Back to the point about cheapie phones - I don't see anything which says Nokia made a loss on these, so what's wrong with being in that market?
A few years back, when GSM based mobile phones were just picking up, Nokia introduced Arabic support to the MENA market and completely dominated the market place. Now you can't buy an HTC with Arabic language support, Apple supports arabic language, but has iTune stores in a very small limited number of Arabic speaking countries, and Nokia in general is considered an outdated type of phone to get.

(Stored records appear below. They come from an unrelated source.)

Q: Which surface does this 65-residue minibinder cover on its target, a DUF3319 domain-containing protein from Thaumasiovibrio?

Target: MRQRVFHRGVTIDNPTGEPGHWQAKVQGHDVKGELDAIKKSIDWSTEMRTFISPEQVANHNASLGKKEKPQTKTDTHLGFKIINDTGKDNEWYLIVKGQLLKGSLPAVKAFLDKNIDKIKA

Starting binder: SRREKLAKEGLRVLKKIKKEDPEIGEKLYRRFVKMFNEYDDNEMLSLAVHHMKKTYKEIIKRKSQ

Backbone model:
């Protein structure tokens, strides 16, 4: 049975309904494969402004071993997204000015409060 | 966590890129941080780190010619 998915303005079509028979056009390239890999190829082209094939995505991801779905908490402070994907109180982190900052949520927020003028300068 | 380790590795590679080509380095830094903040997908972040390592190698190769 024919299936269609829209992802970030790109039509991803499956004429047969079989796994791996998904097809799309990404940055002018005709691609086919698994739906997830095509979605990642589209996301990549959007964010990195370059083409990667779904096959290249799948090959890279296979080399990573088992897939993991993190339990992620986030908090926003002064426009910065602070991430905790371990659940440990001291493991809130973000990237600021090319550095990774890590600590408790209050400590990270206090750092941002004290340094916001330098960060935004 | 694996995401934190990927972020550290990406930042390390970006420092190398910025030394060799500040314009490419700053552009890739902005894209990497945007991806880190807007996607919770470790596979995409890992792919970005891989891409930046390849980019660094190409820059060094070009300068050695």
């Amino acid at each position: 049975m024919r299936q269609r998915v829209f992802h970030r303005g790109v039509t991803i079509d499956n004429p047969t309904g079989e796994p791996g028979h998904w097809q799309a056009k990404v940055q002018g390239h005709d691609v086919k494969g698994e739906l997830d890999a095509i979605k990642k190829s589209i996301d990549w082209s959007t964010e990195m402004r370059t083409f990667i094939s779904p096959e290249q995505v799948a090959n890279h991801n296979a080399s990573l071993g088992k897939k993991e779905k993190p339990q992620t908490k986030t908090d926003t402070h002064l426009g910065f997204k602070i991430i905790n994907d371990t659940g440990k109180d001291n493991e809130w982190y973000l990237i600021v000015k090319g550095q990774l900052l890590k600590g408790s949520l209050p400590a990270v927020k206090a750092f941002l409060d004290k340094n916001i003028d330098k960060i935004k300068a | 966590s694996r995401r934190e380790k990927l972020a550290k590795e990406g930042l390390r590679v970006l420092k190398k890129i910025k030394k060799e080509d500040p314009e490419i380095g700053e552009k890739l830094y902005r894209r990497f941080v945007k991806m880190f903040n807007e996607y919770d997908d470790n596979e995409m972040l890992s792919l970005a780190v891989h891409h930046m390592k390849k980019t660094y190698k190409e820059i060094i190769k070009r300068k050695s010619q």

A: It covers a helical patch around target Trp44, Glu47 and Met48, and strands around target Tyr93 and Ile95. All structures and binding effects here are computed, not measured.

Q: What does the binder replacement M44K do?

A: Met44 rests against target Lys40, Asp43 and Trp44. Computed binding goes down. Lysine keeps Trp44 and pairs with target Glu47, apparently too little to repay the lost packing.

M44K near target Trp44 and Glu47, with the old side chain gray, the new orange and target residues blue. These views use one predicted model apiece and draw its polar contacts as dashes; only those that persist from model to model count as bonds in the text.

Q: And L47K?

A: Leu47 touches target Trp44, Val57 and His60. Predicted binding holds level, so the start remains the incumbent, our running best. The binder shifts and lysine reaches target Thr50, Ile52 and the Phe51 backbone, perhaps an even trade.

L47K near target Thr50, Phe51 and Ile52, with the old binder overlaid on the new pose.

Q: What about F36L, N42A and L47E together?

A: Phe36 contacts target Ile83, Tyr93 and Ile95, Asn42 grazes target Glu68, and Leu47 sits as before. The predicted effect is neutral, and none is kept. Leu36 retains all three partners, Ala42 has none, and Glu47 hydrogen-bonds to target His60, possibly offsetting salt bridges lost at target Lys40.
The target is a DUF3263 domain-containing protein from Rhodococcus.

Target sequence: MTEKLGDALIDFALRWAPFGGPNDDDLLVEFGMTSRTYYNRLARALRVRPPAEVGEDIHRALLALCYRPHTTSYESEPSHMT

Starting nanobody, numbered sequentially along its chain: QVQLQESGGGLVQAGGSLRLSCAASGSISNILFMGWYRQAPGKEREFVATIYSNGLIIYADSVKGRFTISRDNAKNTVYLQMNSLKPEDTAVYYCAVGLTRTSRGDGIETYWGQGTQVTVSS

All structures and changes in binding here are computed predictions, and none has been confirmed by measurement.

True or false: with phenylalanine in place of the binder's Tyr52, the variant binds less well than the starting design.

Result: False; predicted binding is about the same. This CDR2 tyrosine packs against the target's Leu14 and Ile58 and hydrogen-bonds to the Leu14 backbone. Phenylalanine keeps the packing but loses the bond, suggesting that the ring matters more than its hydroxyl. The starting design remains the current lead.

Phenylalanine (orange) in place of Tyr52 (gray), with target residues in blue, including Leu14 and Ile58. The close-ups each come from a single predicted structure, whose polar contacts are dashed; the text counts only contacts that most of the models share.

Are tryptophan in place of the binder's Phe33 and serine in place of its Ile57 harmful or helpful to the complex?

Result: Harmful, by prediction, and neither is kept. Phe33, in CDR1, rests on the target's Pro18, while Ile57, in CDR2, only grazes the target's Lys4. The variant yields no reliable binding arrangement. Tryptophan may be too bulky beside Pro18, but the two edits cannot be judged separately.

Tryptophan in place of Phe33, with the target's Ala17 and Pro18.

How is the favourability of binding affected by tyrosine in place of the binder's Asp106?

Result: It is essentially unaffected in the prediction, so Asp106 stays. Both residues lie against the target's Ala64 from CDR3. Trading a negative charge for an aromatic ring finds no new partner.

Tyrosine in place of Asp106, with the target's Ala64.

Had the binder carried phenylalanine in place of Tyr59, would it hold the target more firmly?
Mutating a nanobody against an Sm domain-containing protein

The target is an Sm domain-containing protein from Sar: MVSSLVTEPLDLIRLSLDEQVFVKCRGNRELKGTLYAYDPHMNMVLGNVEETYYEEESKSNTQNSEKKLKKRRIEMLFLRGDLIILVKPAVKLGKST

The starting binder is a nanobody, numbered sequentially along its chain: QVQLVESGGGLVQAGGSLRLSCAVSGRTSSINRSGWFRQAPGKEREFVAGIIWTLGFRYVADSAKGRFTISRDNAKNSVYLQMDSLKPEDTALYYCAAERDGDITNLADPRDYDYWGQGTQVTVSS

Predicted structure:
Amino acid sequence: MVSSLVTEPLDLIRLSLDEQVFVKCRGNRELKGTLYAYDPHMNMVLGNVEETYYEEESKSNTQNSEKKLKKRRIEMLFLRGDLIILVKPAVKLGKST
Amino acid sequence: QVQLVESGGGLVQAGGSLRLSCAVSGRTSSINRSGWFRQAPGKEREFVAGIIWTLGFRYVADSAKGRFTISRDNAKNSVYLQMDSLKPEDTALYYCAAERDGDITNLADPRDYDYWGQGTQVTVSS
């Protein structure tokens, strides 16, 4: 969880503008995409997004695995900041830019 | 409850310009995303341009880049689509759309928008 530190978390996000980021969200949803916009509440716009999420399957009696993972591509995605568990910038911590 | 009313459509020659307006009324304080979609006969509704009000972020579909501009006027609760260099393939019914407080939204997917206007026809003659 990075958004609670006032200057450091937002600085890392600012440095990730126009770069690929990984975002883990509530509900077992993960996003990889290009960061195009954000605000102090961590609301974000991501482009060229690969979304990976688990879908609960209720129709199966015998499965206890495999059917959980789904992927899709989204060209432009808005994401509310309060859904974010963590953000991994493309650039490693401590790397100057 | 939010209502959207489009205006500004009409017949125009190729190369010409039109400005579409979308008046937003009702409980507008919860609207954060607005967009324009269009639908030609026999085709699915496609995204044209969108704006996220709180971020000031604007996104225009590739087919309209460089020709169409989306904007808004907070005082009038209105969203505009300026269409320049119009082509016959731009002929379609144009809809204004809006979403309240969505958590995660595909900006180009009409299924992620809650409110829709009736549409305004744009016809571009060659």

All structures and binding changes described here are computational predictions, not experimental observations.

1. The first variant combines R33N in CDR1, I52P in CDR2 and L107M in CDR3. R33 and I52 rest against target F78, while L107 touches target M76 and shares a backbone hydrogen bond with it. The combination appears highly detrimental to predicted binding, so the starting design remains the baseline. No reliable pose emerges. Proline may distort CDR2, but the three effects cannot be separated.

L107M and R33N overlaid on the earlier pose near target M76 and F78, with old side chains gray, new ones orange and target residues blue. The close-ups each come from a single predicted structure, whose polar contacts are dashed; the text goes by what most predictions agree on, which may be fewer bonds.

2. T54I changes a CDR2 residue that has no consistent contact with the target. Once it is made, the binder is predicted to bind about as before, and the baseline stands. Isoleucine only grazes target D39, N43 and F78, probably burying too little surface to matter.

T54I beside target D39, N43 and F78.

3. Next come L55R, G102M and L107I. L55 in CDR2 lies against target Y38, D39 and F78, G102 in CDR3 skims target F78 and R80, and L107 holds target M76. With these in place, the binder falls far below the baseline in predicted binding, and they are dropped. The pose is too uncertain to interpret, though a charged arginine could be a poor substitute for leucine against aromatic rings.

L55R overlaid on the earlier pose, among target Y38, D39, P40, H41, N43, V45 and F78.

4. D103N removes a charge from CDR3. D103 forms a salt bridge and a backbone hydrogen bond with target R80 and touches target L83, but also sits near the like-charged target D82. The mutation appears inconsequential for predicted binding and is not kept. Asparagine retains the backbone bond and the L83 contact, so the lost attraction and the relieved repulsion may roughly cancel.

Samsung on the other hand is busy Arabising its phones and with Google Market place supporting almost every single Arabic country, they are slowly taking over the market place in the middle east. Already in Oman, they are selling like hot cakes, especially with the official launch of the Galaxy S2 with Arabic support. They have already taken over Sony as the premium TV brand in the country. I think that in some regions, with huge population masses and a very fashion conscious population willing to spend on a phone more than they can really afford, most mobile phone makers are loosing the opportunity and will be taken Samsung and everybody will be sitting there wondering what hit them.
Yep China is hammering them. They're hammering everyone in every market and are making vast amounts of money whilst the rest of the world sinks into debt.
Smartphone market has been lost for Nokia though. Microsoft is not going to win it for them.
Ditch the smartphones entirely, and concentrate on feature phones. Compete with or join the Chinese manufacturers.